Wang Enshi, Khan Fakhri Alam
School of Digital Art, Wuxi Vocational College of Science and Technology, Wuxi, Jiangsu, China.
Information and Computer Science Department, King Fahad University of Petroleum and Minerals, Dhahran, Saudi Arabia.
PeerJ Comput Sci. 2024 Dec 20;10:e2596. doi: 10.7717/peerj-cs.2596. eCollection 2024.
Given the integration of color emotion space information from multiple feature sources in multimodal recognition systems, effectively fusing this information presents a significant challenge.
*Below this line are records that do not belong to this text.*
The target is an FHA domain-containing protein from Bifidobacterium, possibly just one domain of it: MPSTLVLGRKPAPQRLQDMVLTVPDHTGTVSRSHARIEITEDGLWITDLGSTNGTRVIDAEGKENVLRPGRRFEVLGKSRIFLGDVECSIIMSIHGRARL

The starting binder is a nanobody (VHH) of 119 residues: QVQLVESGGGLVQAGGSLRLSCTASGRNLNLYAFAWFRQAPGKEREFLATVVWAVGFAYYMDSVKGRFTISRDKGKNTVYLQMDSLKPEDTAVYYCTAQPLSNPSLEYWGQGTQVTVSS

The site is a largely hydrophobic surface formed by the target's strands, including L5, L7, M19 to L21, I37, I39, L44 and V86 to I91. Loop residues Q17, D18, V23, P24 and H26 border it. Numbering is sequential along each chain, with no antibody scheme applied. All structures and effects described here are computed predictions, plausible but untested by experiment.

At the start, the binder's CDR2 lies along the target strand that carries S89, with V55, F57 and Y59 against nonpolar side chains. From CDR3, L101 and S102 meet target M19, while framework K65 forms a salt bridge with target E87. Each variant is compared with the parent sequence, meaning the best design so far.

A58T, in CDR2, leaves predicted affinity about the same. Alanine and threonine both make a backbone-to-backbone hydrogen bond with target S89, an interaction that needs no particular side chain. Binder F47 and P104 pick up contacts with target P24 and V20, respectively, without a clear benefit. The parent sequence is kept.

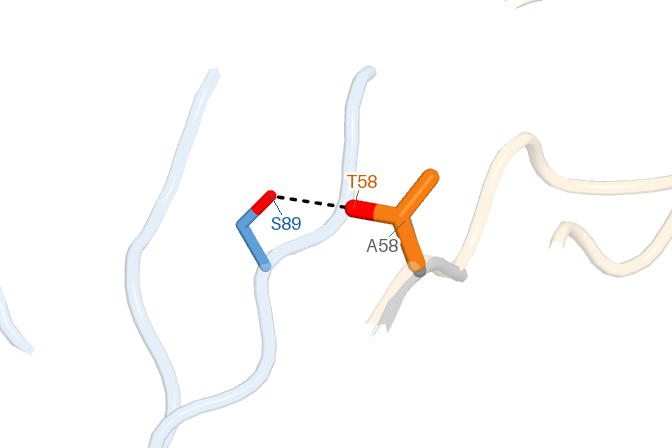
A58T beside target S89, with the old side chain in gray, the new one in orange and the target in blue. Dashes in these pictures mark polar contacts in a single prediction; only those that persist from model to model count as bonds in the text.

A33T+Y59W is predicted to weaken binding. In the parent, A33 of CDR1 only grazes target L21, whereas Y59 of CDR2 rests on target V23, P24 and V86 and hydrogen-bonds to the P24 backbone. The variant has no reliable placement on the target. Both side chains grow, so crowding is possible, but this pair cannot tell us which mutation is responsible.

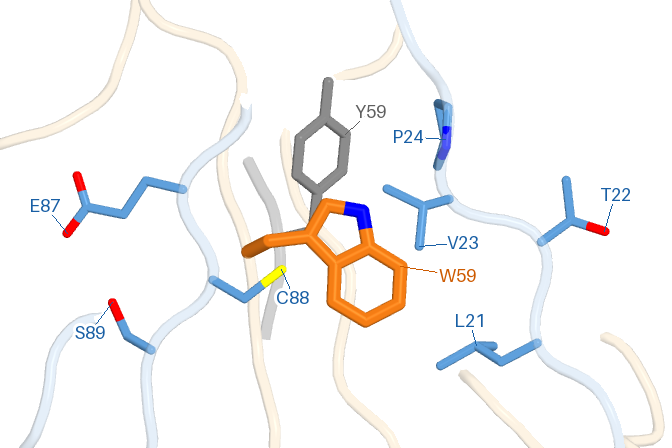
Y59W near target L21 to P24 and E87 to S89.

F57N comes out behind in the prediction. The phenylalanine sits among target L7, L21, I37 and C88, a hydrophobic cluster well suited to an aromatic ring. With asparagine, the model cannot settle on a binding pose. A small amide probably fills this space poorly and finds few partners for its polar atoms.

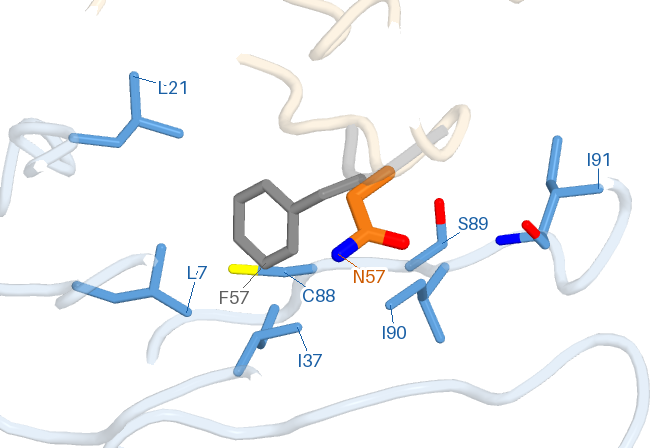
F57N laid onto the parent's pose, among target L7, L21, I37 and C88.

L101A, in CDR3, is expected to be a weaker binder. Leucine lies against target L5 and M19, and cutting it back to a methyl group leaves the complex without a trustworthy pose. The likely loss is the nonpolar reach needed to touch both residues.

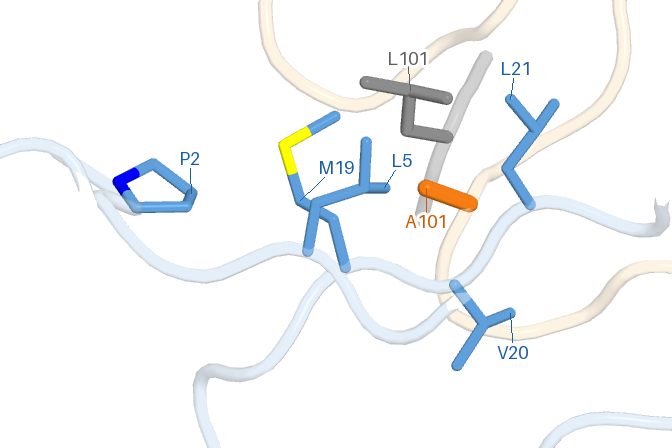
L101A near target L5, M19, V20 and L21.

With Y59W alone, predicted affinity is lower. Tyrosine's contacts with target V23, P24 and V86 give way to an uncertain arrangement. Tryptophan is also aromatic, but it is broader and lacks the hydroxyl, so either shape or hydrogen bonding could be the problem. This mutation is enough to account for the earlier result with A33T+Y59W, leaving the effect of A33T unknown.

This article proposes a three-dimensional (3D) color-emotion space visual feature extraction model for multimodal data integration based on an improved Gaussian mixture model to address these issues. Unlike traditional methods, which often struggle with redundant information and high model complexity, our approach optimizes feature fusion by employing entropy and visual feature sequences. By integrating machine vision with six activation functions and utilizing multiple aesthetic features, the proposed method exhibits strong performance in a high emotion mapping accuracy (EMA) of 92.4%, emotion recognition precision (ERP) of 88.35%, and an emotion recognition F1 score (ERFS) of 96.22%. These improvements over traditional approaches highlight the model's effectiveness in reducing complexity while enhancing emotional recognition accuracy, positioning it as a more efficient solution for visual emotion analysis in multimedia applications. The findings indicate that the model significantly enhances emotional recognition accuracy.
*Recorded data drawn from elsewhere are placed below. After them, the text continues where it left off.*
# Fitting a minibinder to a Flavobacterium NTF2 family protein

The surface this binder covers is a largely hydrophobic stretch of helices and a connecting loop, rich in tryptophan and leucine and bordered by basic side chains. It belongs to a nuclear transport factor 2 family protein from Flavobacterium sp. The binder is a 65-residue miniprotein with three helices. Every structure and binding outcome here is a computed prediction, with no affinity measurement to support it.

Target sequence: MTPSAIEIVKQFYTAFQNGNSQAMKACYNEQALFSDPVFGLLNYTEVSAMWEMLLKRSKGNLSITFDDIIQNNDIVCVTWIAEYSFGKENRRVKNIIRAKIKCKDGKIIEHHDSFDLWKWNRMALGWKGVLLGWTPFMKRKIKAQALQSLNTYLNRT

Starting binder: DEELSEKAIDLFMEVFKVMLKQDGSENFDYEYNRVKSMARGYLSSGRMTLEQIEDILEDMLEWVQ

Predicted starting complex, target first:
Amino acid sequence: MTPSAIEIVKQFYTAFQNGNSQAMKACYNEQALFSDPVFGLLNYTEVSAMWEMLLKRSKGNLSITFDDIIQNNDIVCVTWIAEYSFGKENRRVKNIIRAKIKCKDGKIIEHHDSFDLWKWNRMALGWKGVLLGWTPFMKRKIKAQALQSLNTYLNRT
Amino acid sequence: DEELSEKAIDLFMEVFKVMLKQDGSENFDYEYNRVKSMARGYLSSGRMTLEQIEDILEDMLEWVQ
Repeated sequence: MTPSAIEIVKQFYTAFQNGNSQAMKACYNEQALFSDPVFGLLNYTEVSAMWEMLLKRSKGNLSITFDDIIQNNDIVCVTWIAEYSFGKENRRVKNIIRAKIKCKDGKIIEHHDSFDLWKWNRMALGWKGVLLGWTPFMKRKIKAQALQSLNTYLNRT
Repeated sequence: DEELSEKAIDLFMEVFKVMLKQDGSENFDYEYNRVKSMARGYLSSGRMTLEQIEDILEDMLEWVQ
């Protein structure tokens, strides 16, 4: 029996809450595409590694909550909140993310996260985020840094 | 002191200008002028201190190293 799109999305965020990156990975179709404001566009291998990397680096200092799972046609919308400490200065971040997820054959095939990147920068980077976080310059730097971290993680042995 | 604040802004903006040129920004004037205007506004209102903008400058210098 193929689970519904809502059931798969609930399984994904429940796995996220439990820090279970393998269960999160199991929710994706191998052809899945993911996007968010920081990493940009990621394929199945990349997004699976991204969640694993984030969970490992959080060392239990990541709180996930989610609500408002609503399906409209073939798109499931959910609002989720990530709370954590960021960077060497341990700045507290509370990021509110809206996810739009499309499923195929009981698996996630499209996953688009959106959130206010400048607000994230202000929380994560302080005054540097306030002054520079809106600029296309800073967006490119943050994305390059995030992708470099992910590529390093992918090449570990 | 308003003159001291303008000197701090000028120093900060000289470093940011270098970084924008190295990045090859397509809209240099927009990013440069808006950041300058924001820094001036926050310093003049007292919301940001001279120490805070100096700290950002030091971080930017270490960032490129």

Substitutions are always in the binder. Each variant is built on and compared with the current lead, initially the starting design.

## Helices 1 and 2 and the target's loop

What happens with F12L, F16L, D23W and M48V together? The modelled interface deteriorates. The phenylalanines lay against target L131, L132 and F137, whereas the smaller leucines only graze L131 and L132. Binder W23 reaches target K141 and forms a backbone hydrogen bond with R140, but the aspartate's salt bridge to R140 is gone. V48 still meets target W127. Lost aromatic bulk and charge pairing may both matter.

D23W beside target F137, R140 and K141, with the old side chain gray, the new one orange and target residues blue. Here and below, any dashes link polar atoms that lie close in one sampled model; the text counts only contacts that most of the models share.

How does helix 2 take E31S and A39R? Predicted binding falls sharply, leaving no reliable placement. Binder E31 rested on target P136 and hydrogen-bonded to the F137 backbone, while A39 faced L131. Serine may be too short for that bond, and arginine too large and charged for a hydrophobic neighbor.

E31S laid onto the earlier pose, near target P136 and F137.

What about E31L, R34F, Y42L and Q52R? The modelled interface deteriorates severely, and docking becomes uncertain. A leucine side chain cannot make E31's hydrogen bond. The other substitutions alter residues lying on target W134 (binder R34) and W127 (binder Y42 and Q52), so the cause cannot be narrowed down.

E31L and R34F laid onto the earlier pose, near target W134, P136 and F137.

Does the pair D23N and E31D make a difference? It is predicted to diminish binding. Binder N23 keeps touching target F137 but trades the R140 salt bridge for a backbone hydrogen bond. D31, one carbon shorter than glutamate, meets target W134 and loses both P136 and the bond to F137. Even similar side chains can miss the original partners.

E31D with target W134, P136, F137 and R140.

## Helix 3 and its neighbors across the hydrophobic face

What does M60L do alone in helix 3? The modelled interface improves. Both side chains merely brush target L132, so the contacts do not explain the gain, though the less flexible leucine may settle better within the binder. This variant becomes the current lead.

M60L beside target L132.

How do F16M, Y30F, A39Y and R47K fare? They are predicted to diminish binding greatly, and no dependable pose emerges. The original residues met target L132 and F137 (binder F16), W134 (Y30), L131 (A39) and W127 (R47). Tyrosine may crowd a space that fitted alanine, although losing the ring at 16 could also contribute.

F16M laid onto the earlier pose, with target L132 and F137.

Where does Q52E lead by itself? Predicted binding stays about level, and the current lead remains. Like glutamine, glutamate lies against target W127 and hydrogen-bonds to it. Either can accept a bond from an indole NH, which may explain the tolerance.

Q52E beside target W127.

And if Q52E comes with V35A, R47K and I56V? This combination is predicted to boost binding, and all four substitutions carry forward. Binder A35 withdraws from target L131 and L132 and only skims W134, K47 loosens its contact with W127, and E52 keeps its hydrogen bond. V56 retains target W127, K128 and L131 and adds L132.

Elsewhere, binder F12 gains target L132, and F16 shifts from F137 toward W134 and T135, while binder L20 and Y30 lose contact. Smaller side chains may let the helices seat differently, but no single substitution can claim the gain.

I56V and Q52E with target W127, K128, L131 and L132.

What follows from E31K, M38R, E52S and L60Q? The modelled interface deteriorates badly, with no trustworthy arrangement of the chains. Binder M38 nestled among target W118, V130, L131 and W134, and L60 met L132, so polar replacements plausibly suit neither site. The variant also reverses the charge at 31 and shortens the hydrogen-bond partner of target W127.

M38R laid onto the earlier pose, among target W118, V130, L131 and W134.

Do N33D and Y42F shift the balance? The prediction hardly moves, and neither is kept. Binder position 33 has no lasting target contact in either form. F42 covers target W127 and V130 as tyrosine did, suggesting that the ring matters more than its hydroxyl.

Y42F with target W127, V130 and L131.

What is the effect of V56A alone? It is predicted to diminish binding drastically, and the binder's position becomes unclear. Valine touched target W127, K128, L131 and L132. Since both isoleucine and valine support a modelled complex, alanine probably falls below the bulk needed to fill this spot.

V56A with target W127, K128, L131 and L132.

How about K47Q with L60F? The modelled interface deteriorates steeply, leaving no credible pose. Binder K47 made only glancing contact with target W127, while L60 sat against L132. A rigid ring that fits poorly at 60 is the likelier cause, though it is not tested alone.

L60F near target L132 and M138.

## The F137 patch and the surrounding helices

鉴于多模态识别系统中来自多个特征源的颜色情感空间信息的整合,有效融合这些信息带来了重大挑战。本文提出了一种基于改进高斯混合模型的用于多模态数据整合的三维(3D)颜色-情感空间视觉特征提取模型,以解决这些问题。与传统方法不同,传统方法常常在冗余信息和高模型复杂度方面存在困难,我们的方法通过采用熵和视觉特征序列来优化特征融合。通过将机器视觉与六个激活函数相结合并利用多个美学特征,所提出的方法在92.4%的高情感映射准确率(EMA)、88.35%的情感识别精度(ERP)和96.22%的情感识别F1分数(ERFS)方面表现出强大的性能。与传统方法相比的这些改进突出了该模型在降低复杂度同时提高情感识别准确率方面的有效性,使其成为多媒体应用中视觉情感分析的更高效解决方案。研究结果表明该模型显著提高了情感识别准确率。